Over in Europe, film production Barry Films and Swiss securitisation specialist Gentwo have joined efforts to structure a new actively managed certificate (AMC) which aims at capitalising opportunities around the demand for quality content due to the proliferation of ‘streamers’ such as Netflix, Amazon, HBO Max and Disney +. The AMCs are linked to different projects Barry Film has access to. They are open-ended with a one percent management fee, and a 10% performance fee for the production company.

Even if the world has come to a near standstill, people moves continue.

Natixis has reshuffled its senior management team following the departure of its head of global markets. Luc François, Natixis chief executive officer, Corporate & Investment Banking (CIB), Europe, Middle East & Africa (Emea) - excluding France, and head of global markets, has left the French bank. François has been replaced as global head of markets by Mohamed Kallala, global head of investment banking.

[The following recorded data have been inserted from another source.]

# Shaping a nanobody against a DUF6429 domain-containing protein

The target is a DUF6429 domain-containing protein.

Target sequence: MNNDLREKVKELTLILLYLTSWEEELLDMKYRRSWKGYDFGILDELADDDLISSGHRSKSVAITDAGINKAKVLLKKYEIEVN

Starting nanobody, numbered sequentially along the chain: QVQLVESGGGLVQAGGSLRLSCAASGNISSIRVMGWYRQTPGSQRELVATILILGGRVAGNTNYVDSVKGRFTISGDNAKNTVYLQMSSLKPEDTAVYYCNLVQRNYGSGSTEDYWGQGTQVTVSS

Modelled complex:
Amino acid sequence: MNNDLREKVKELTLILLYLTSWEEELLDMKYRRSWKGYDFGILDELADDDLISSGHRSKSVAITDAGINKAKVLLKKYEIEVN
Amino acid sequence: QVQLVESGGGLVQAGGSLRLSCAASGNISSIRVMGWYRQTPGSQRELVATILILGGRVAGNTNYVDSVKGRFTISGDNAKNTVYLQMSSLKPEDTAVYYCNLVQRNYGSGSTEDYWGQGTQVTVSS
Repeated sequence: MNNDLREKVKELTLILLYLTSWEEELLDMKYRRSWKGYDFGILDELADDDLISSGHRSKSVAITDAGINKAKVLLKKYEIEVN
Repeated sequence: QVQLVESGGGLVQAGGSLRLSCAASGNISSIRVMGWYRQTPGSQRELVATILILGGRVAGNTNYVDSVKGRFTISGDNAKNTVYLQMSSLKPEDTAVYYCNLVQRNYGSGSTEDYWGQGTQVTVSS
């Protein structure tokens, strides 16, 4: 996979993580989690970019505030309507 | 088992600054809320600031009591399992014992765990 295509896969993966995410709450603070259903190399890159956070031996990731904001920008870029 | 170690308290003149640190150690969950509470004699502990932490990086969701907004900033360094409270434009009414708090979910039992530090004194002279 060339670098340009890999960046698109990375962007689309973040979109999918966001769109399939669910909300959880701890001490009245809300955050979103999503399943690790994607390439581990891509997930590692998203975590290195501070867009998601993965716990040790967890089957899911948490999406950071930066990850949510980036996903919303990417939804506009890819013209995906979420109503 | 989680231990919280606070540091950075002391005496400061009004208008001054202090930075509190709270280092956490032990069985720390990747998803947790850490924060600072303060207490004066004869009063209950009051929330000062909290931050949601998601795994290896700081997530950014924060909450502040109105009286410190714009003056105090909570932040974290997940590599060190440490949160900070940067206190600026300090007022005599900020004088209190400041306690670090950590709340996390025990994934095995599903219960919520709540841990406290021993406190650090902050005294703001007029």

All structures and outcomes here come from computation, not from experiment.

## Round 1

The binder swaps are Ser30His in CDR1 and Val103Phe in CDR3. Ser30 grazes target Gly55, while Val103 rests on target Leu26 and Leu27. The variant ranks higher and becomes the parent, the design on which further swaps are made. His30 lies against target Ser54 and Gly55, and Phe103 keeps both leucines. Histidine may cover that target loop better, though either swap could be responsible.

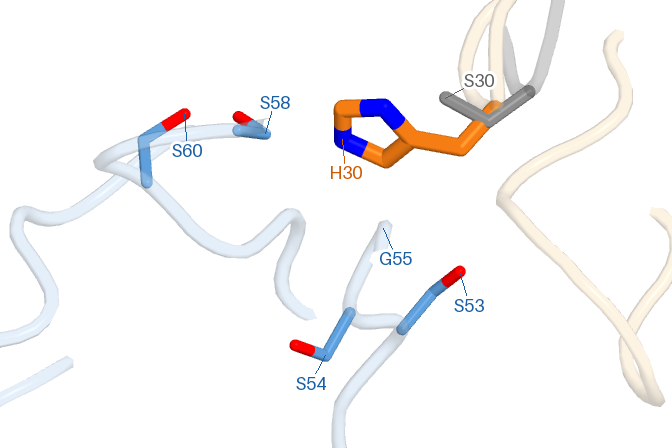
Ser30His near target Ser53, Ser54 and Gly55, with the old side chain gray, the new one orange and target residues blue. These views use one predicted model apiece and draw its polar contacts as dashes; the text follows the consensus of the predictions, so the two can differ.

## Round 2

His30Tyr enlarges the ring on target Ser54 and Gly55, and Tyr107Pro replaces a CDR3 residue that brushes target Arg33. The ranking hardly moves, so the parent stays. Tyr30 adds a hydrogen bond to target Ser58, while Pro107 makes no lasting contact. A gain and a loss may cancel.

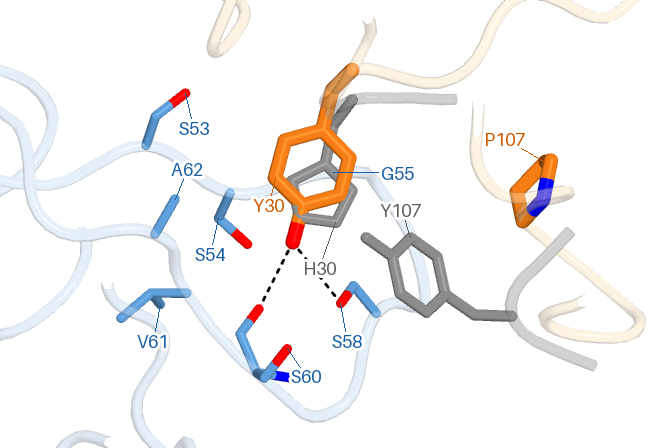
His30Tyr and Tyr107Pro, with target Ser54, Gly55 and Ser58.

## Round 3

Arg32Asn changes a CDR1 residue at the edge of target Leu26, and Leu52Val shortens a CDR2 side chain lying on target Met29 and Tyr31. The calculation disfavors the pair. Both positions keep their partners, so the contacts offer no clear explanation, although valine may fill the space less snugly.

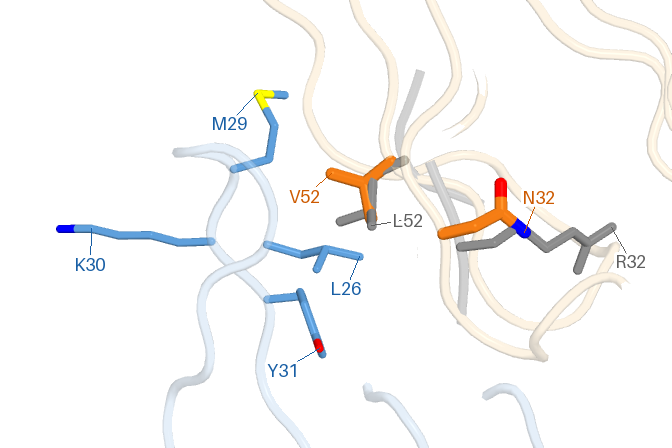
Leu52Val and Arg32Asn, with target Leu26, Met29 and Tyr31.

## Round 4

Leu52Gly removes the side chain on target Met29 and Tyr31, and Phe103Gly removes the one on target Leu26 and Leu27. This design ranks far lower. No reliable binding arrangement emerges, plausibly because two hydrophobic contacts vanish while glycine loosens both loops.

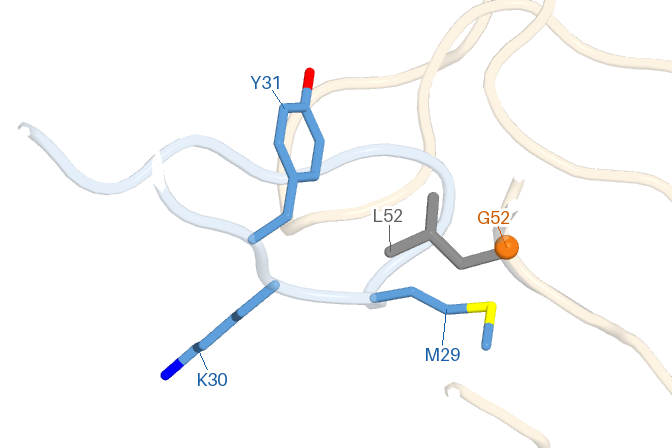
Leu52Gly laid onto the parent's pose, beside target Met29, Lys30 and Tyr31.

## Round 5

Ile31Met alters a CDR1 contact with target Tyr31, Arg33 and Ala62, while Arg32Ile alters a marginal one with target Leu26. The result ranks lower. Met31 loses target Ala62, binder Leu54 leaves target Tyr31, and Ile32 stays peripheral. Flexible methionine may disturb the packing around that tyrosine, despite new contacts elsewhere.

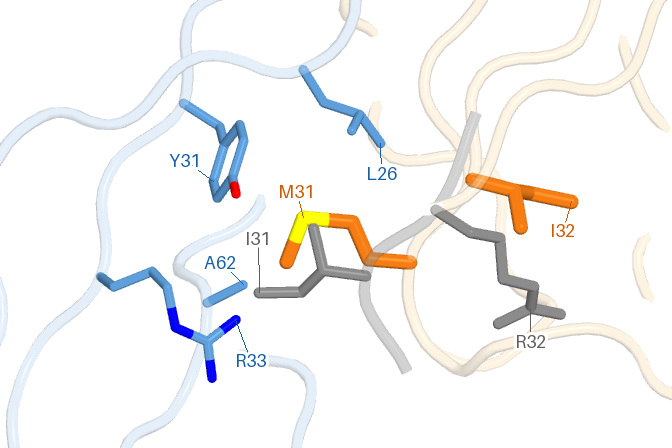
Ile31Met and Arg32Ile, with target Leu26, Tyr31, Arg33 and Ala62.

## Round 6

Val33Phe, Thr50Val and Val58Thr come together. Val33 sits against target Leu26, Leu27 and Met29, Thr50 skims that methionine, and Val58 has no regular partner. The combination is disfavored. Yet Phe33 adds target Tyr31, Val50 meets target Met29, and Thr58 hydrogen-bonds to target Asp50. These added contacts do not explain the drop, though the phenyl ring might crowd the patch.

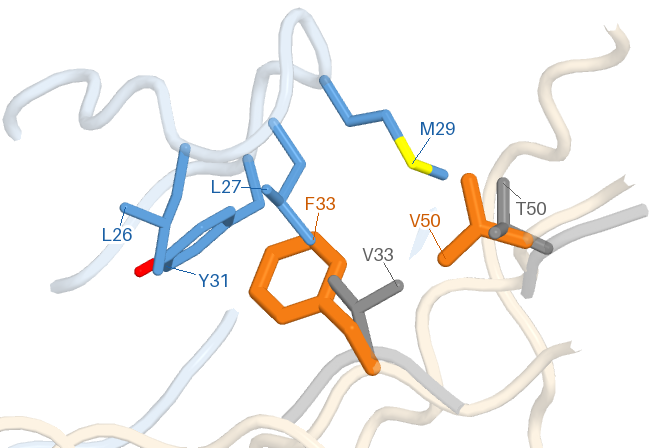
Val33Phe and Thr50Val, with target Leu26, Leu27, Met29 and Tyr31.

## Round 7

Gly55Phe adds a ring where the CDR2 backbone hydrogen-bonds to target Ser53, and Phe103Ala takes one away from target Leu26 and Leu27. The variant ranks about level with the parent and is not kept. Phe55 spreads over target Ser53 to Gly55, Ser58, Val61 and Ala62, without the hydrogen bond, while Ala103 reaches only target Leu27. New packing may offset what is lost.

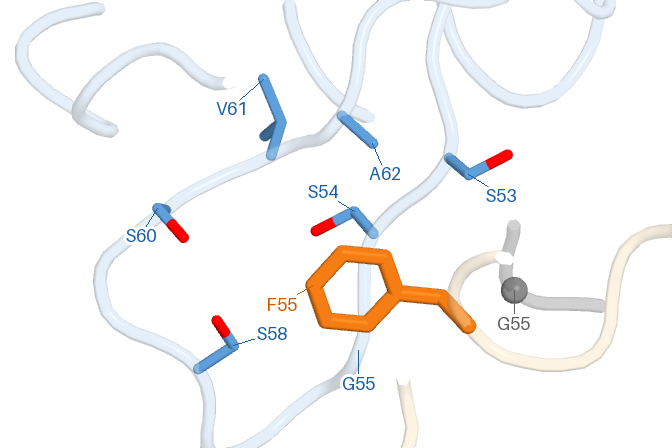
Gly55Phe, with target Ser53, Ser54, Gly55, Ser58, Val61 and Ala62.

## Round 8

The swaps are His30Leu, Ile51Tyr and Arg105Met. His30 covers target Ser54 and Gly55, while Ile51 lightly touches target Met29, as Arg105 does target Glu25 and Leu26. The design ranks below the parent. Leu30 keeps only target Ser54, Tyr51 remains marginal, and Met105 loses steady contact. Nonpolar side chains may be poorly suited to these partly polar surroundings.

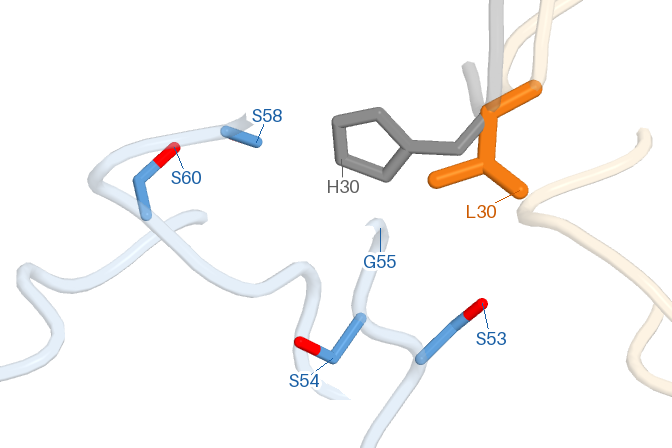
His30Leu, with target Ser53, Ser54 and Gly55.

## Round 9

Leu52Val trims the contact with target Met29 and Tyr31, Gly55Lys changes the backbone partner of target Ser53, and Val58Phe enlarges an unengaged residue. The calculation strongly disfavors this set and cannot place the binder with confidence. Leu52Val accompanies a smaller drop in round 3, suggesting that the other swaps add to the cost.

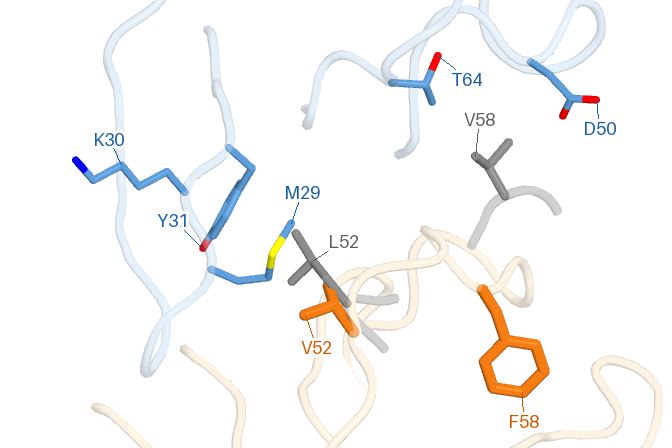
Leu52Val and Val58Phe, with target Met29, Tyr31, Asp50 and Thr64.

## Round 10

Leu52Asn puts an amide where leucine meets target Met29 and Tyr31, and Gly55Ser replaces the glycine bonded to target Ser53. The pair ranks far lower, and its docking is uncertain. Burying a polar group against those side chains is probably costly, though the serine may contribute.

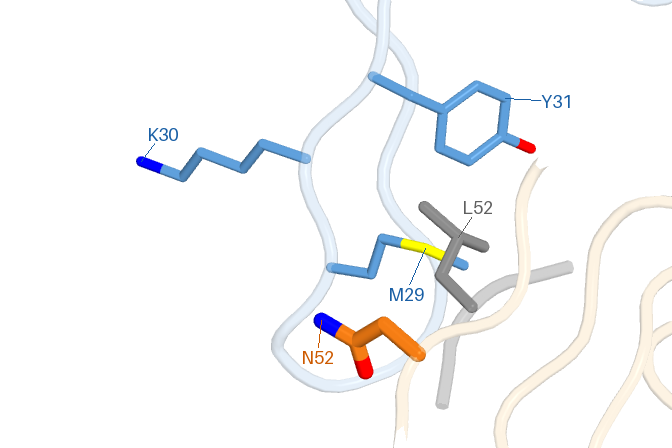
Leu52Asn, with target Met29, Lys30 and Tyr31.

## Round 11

Former UBS Wealth Management senior executive Chi-Won Yoon has joined digital asset financial services and advisory company Diginex as chairman of Asia, based in Hong Kong. In France, Christophe Mianné has joined Cyrus Conseil as a chief executive officer working alongside Meyer Azogui, president of the group, ‘to bring a new dimension to the group and actively participate in the consolidation of the wealth management market’. Cyrus Conseil is one of the largest wealth managers in France and an active provider of structured products with 15 live structures in the France SRP database, according to SRP data.

One of SRP’s most read stories last week was an interview with Guillaume Arnaud, head of quantitative investment solutions at Société Générale, who discussed the practical applications of these strategies in the market and how they reached the retail space.

He told SRP that many investors are keen to get involved in designing their own investment strategies but somehow limited by their execution capabilities. “This is where we see some growth potential, giving those investors access to our backtesting tools, execution capabilities and rebalancing platform for them to implement their IP,” he said.